何塞已经通知教皇与神官了,施洗同时要为她举行祝圣洗礼,按照信仰的说法,接受圣者的祝福,这样净化后她会洗去不堪的出身,成为第一区的特许公民。
这就像赋予她第二次生命。
这样在帝国民众的眼里,她可以跟他名正言顺在一起,免去很多不必要的非議。
何塞为了说动顽固的老教皇出面,此前废了很多口舌,花了很多金币,软硬兼施,他认为这很值得。

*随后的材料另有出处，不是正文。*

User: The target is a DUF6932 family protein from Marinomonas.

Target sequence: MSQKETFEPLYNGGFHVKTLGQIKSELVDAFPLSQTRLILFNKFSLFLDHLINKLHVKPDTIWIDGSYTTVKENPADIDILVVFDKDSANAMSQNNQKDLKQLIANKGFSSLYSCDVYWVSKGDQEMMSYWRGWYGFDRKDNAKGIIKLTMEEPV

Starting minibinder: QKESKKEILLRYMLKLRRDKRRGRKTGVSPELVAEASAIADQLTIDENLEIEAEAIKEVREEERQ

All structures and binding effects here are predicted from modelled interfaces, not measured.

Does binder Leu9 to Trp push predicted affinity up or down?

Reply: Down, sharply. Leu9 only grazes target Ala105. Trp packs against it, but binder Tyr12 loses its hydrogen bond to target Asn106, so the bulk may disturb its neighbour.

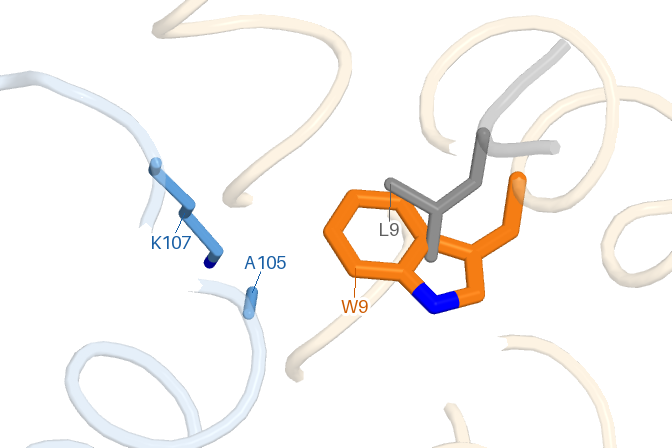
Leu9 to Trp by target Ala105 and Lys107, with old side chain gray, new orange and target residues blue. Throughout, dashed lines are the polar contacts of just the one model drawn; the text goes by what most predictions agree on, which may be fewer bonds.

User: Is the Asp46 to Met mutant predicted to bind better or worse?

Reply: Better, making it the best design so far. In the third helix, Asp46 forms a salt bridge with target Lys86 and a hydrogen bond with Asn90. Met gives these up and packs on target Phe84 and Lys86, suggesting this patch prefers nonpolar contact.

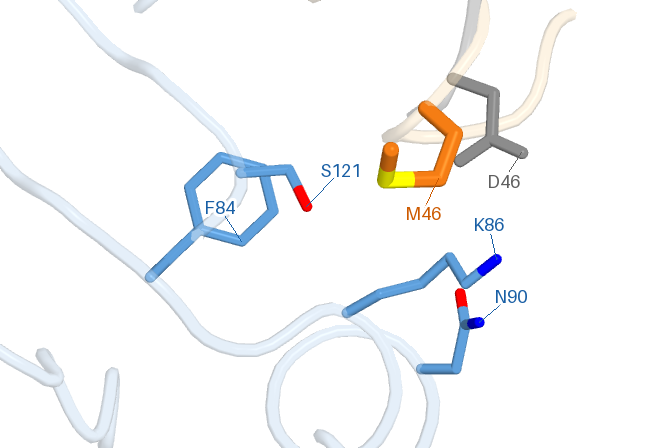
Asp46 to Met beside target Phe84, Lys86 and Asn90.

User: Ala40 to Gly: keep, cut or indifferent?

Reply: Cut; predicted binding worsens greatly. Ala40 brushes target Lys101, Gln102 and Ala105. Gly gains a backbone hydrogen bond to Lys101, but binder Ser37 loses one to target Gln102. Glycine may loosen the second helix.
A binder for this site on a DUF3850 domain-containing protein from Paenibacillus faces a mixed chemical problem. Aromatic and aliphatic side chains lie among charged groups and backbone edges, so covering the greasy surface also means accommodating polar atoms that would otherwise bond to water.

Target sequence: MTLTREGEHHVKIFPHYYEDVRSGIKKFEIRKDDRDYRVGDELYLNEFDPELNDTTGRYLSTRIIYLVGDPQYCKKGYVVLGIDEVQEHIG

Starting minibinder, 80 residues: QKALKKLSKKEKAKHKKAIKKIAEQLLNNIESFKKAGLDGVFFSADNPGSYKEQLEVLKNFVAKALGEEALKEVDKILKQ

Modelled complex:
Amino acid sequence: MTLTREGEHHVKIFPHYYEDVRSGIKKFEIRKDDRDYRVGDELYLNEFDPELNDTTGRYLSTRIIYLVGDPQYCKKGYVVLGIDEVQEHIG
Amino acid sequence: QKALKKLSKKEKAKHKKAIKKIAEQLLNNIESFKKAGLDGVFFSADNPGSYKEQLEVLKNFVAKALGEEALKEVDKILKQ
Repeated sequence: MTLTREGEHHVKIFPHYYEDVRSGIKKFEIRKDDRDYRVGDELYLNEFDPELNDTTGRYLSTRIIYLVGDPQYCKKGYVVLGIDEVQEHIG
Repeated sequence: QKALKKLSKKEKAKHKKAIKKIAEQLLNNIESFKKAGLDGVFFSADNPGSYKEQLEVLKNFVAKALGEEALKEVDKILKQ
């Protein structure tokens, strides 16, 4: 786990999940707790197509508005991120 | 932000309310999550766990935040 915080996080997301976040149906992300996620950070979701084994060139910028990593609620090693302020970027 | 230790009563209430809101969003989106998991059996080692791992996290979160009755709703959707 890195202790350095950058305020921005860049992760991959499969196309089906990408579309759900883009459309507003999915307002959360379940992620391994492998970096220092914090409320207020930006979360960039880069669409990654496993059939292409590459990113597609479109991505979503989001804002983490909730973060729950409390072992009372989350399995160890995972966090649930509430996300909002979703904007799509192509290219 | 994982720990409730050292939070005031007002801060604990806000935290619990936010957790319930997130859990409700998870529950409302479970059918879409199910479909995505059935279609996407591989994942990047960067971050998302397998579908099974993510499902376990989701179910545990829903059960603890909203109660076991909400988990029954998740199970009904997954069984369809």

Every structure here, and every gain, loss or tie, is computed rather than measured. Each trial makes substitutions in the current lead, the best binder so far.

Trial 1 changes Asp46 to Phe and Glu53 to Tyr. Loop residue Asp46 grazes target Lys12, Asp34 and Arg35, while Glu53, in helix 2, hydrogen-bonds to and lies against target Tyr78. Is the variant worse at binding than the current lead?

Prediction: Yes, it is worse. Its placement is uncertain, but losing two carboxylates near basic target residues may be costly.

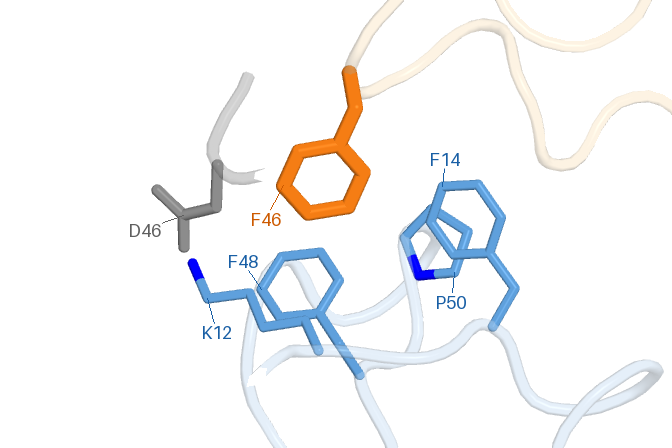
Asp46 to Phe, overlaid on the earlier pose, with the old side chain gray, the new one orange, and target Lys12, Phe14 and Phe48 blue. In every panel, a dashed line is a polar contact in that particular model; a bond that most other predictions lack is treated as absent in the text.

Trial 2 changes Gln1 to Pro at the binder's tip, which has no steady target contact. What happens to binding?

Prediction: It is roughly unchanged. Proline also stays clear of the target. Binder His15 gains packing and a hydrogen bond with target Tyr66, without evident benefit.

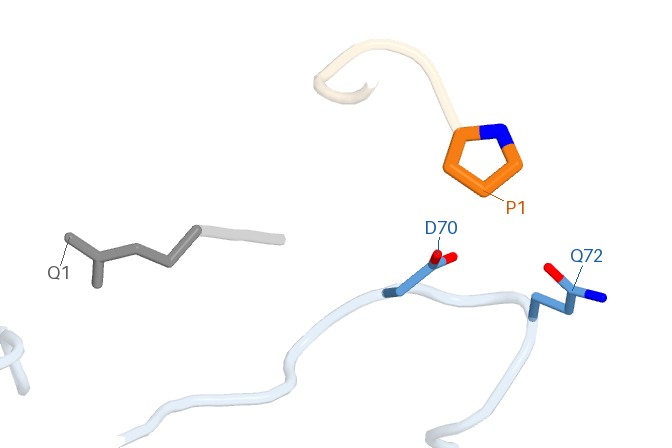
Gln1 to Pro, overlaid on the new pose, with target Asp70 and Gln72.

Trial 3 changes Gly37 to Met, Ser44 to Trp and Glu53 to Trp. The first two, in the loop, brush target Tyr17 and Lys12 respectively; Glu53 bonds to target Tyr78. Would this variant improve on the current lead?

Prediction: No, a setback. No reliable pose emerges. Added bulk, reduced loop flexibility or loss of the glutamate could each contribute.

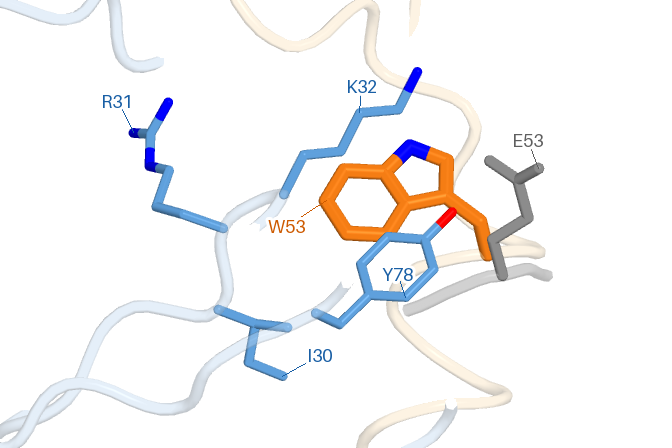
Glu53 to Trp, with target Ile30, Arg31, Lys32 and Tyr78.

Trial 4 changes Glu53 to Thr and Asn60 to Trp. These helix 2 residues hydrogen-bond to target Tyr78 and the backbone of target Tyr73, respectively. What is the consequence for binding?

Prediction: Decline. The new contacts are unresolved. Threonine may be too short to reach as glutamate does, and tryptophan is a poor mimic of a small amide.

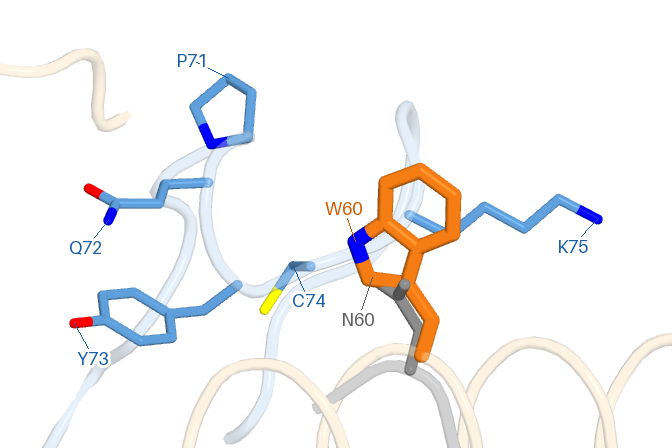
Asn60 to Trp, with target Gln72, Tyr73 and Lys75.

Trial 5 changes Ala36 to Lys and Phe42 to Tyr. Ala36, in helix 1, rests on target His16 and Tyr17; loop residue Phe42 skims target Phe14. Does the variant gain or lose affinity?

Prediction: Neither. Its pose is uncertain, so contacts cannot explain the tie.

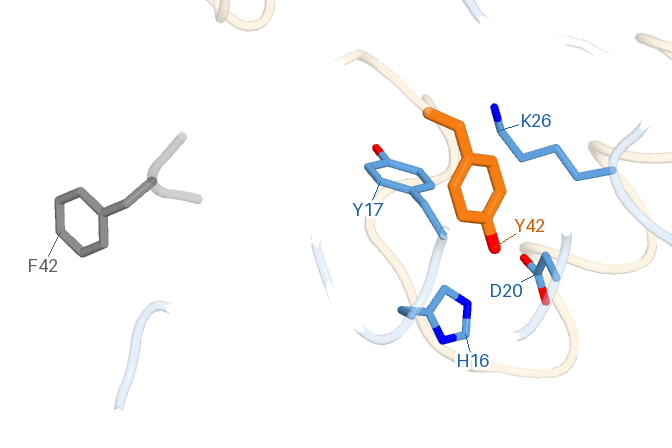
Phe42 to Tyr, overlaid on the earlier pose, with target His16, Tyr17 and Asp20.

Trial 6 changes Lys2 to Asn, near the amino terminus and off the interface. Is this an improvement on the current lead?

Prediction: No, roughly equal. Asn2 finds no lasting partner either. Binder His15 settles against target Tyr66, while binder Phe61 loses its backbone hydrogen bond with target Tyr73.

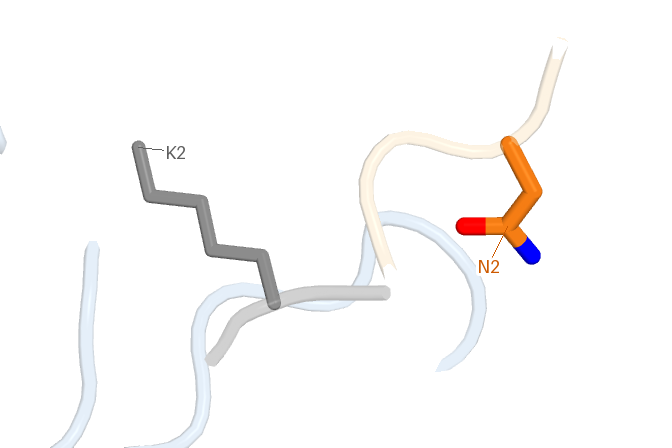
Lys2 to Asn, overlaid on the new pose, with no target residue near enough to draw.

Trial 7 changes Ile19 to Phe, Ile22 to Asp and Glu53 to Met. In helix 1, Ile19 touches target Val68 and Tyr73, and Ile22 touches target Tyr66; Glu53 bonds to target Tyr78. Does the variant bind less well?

他见她不说话,以为和缓了,想把她搂怀里,结果她一把推开他,衣服丢地上重重踩了两下
还在闹别扭。
何塞默默跟着她,想想也是,身上挂着那么个球,一定不舒服吧。
晚上时他敲敲门,她在那里看书,他给她拿了营养剂。
“我不想吃。”一看到那些东西她又开始作呕。
“那你想吃什么?我可以让厨师做些你爱吃的,又有营养的,枫糖浆戚风?姜汁汽水?还是石榴汁?”
她爱吃的他都记得很清楚。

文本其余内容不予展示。